There’s always speculation about Russell Crowe and the role he plays in your life. What can you tell us?

He holds a great place in my heart and to my family, too. He’s just a wonderful man. Russell is the man who made it possible for me to change my life. He’s been true to his word from the day I met him. He said, “There’s not a door I can’t open for you, but you’ve just got to step through it.” And he’s totally stuck to that.

You know, I’d like to think on my side, I’ve lived up to that for him. The past little while I probably could have done things a bit better. But again, he’s still there for me. He’s been a great constant in my life.

Sam Burgess features on the cover of Stellar this Sunday.
Sam Burgess features on the cover of Stellar this Sunday.

What does the future hold for you in your personal life? Do you foresee a day when you would potentially remarry?

That side of my life is quite tricky. I’ve always said I love kids, and I’ve wanted a lot of children, but I also want to be extremely respectful to Phoebe. I’ve got friends with kids that are older – 15, 16 – and repartnering. So I’m not sure. These are all things I’m going to have to work through and figure out. While I was an athlete in that mindset of going in this direction or that direction, everything happens really fast and quick.

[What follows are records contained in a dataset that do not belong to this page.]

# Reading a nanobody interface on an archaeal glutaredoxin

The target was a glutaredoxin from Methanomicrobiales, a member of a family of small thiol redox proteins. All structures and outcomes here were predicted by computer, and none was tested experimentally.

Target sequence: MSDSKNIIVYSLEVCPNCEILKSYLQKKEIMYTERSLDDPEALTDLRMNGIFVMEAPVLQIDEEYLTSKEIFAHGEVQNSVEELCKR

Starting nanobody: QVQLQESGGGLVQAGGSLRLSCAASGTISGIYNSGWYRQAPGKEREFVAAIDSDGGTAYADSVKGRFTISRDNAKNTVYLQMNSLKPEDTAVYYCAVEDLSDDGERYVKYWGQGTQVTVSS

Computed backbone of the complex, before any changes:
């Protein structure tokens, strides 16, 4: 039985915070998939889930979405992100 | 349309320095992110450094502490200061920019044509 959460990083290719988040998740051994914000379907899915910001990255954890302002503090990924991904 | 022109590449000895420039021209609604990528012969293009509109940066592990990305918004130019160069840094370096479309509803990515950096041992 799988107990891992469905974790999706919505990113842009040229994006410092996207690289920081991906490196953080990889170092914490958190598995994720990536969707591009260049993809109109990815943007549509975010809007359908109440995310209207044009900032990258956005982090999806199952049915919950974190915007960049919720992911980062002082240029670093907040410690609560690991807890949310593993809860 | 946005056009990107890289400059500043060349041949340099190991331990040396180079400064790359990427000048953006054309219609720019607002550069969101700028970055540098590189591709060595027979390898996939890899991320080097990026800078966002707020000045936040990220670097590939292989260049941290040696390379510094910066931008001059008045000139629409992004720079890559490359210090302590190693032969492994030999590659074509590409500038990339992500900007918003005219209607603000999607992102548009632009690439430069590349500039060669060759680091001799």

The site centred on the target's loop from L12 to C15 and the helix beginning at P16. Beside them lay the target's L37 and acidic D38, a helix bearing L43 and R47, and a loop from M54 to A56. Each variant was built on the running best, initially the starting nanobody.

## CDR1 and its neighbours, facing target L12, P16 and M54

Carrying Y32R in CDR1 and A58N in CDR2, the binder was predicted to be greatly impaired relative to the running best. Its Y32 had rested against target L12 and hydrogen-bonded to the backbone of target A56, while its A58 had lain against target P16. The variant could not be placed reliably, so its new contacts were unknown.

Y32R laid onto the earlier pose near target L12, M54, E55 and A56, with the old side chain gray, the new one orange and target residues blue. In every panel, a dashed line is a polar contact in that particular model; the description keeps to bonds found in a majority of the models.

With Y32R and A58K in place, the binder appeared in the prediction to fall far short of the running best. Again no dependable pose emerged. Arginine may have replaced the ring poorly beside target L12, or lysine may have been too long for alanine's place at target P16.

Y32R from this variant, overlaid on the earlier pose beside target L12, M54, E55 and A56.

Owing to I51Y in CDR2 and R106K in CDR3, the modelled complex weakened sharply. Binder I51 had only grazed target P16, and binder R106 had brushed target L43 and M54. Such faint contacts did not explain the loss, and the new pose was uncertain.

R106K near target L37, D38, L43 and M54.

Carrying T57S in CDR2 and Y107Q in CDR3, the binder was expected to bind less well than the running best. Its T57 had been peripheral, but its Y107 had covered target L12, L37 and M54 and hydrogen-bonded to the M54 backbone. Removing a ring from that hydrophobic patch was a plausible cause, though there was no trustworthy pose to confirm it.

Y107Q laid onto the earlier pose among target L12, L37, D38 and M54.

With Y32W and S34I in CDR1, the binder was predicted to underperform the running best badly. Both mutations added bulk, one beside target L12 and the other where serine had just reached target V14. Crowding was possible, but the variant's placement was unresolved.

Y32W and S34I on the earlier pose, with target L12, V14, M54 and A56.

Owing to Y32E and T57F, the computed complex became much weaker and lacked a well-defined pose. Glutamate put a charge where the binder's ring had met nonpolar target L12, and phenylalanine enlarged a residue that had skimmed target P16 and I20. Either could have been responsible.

Now at my old age of 32, I’m kind of mellowing out [laughs]. I look at things with more of a bird’s-eye view of the situation. How’s it going to affect each part of my life? Is it fair on everyone? Is it fair on a new partner to be thrust into it all? I’ve met a couple of lovely girls, but it’s just not fair to put them in that position of being in a relationship right now.

There will be some people who will be cynical about your motives for doing this interview, and who will question the sincerity of your rehabilitation. What, if anything, would you say you to them?

That’s OK. My reasons for being here are not to do that. But I can live with that. You said something earlier about forgiveness – and forgiveness isn’t a weakness, it’s really not. I’ve forgiven myself, forgiven others. Life has got a lot of beauty in it when you can forgive people. That’s where I am in my life.